● Your objective:
In the entries below, the lines from the one with "Scientist: Is Phe68His" through the one with "Colleague: Yes, likely" are to be copied exactly; both ends count.
====== Provided records
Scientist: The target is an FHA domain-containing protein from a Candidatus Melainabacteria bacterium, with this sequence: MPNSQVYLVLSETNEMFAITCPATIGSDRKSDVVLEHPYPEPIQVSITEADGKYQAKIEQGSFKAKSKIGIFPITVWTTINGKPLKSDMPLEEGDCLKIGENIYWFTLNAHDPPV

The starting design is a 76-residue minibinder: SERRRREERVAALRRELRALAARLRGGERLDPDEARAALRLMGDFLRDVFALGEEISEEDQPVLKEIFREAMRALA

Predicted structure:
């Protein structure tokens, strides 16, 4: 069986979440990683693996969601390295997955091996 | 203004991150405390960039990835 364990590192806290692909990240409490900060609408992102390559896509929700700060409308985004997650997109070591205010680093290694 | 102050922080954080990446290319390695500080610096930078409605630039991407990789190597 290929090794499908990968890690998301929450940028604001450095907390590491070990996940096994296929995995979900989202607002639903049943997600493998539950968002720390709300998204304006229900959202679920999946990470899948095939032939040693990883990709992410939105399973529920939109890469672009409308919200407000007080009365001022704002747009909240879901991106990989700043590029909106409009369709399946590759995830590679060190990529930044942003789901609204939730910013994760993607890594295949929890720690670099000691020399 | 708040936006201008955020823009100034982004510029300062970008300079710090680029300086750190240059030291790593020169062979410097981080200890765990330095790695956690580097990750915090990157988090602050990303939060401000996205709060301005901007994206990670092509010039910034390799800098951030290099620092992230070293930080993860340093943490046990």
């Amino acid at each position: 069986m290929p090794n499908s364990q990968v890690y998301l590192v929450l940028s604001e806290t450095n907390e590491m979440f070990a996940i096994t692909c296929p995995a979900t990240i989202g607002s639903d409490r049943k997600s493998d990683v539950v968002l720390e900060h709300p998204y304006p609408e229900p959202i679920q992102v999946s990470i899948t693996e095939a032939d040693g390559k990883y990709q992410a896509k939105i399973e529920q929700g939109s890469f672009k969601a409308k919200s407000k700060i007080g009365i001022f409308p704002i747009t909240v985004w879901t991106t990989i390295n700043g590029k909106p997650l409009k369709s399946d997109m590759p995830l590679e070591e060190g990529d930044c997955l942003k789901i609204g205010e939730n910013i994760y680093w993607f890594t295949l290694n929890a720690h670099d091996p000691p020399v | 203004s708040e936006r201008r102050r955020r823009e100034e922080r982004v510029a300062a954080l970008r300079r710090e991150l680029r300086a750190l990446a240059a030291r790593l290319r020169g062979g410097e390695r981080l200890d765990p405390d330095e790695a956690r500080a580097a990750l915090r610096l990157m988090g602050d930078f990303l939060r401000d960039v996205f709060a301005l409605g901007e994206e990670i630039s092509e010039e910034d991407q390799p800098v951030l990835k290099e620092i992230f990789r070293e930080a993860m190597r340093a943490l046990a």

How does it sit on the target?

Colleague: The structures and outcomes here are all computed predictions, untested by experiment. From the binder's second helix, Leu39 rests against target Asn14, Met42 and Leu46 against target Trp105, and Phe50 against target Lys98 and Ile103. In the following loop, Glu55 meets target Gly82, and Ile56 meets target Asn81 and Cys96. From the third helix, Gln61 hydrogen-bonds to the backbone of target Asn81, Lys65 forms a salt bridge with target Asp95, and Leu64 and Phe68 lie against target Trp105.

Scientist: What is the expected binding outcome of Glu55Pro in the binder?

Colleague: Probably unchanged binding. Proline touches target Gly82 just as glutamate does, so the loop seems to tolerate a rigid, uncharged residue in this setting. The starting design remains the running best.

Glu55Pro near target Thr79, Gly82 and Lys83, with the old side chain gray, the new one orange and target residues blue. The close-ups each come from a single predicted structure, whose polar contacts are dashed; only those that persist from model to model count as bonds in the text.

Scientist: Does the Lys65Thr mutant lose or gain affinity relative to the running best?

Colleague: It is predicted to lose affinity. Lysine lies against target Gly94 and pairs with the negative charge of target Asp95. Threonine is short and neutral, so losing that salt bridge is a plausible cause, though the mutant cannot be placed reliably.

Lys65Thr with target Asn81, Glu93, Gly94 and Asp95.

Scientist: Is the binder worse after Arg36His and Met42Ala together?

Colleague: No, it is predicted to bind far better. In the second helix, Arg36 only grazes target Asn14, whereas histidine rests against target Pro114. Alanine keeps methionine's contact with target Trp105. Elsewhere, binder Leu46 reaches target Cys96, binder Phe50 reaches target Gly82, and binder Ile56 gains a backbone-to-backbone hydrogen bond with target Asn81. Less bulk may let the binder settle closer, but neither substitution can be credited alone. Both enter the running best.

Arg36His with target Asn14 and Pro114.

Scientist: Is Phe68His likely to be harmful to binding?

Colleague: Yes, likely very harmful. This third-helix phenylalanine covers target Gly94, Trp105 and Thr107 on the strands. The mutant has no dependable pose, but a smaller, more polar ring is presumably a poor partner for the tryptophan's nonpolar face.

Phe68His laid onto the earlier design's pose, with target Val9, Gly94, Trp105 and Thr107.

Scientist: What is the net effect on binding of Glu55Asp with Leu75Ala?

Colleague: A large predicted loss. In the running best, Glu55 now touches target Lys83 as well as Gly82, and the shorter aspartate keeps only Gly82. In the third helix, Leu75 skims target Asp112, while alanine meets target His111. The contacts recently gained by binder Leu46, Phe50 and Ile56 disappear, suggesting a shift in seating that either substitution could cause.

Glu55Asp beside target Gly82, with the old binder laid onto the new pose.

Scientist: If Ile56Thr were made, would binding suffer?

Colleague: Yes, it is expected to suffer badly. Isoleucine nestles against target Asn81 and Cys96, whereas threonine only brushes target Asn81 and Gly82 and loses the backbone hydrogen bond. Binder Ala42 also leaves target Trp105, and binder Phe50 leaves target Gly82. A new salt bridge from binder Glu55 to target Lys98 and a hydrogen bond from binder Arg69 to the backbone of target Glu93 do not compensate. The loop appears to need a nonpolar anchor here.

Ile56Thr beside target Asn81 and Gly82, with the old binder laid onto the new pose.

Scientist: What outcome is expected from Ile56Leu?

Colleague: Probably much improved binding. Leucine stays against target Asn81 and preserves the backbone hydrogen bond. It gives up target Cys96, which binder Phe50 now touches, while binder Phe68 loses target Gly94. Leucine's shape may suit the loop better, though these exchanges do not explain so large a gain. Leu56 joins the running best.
============
====== Provided records
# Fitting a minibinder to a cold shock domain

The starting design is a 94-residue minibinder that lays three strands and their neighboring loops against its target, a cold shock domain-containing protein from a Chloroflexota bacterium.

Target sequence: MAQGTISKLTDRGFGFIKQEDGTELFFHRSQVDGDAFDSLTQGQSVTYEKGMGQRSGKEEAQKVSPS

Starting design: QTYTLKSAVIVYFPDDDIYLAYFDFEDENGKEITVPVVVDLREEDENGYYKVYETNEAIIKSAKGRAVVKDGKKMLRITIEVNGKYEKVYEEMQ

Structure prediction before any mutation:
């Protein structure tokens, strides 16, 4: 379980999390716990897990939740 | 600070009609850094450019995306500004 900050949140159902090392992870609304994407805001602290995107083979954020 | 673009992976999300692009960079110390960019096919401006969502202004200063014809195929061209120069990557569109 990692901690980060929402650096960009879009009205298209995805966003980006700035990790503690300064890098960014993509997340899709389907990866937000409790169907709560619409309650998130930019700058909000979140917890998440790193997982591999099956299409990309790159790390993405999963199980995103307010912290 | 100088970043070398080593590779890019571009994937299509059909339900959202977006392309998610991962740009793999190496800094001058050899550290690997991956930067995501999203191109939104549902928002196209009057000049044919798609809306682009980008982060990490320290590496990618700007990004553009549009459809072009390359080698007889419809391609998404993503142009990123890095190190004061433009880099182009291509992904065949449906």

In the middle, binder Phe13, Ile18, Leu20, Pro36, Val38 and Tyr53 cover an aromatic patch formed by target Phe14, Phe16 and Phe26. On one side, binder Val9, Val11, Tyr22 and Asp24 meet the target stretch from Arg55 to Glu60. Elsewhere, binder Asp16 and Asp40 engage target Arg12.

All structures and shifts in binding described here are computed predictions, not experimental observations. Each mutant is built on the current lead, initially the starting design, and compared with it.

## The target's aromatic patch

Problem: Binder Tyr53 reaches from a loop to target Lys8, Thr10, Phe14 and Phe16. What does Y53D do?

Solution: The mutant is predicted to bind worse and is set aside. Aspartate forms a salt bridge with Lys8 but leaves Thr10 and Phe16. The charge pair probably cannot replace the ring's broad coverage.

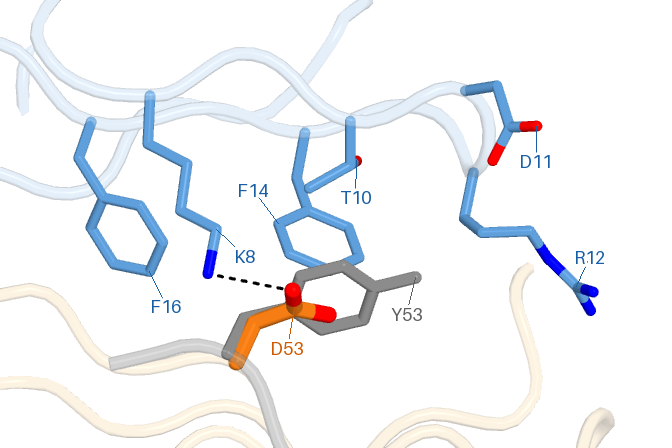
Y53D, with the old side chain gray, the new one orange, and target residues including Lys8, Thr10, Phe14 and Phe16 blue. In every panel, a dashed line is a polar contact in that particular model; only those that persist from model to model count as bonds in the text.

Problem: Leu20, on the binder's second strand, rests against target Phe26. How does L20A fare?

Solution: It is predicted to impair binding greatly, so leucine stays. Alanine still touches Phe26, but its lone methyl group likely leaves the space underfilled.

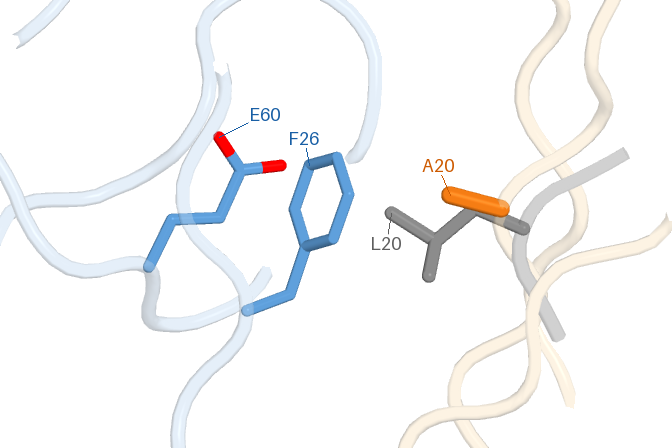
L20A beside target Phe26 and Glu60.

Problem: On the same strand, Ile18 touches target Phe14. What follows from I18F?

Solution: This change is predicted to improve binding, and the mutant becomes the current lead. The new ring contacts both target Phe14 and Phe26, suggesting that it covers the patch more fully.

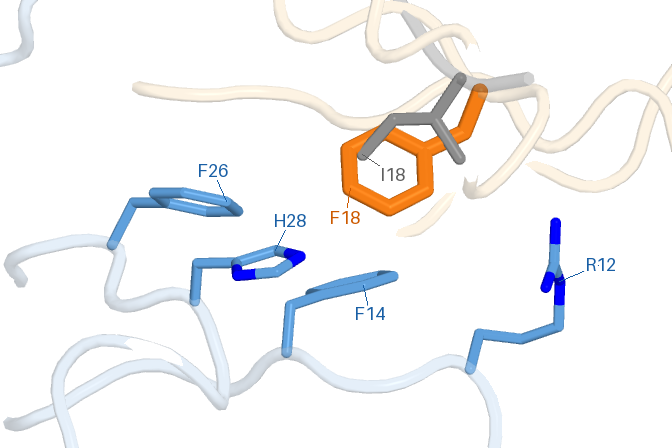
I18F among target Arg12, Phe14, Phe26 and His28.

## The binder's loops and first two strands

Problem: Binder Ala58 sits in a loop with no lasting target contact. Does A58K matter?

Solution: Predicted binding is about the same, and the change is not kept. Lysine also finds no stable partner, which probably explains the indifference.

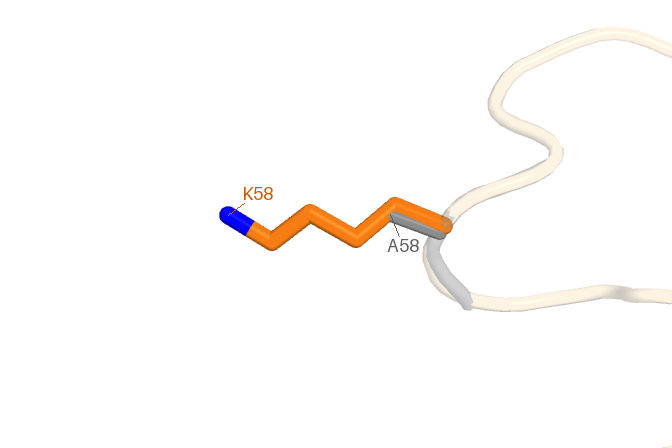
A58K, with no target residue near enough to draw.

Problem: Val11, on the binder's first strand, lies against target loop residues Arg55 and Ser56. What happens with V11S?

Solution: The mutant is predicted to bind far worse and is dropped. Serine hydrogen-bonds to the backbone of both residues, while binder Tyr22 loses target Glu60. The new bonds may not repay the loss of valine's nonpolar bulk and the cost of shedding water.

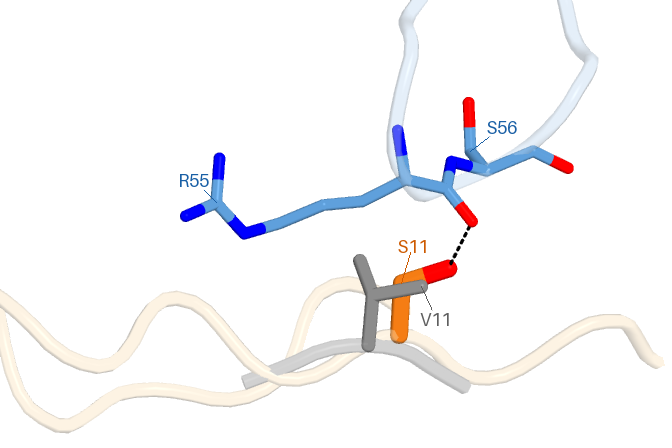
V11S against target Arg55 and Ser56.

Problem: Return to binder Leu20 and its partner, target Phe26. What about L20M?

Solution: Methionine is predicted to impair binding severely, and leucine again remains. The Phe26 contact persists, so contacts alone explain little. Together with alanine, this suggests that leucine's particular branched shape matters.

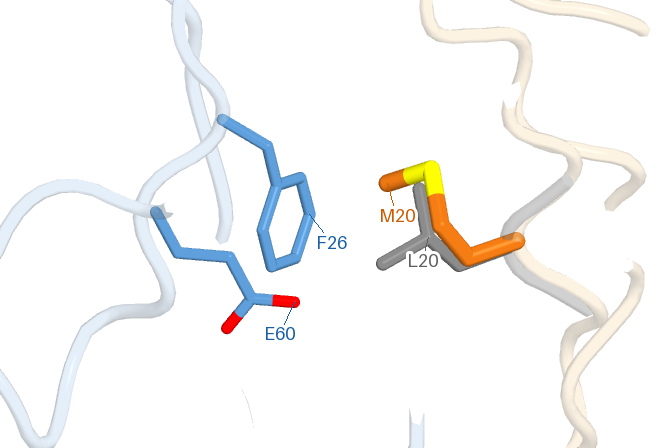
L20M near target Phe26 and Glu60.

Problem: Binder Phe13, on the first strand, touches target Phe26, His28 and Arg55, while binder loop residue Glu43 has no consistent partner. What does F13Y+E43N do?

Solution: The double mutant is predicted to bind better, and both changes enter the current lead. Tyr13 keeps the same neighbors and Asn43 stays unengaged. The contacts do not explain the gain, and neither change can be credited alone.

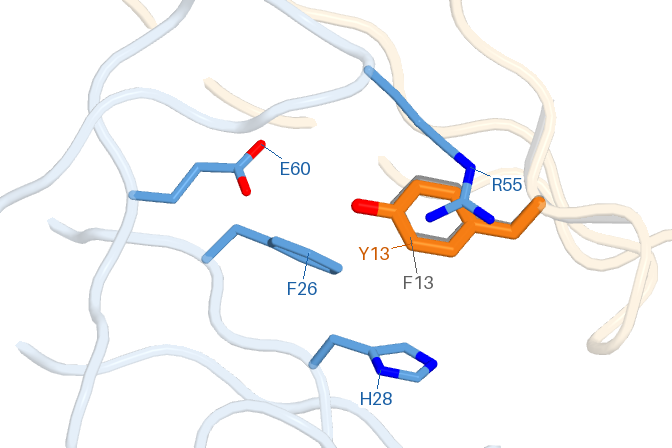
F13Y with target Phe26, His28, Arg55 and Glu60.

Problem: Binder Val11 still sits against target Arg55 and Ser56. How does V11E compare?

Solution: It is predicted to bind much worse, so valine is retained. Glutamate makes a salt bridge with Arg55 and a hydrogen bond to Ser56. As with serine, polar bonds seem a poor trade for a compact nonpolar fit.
============
● Exercise solution:
Scientist: Is Phe68His likely to be harmful to binding?

Colleague: Yes, likely very harmful. This third-helix phenylalanine covers target Gly94, Trp105 and Thr107 on the strands. The mutant has no dependable pose, but a smaller, more polar ring is presumably a poor partner for the tryptophan's nonpolar face.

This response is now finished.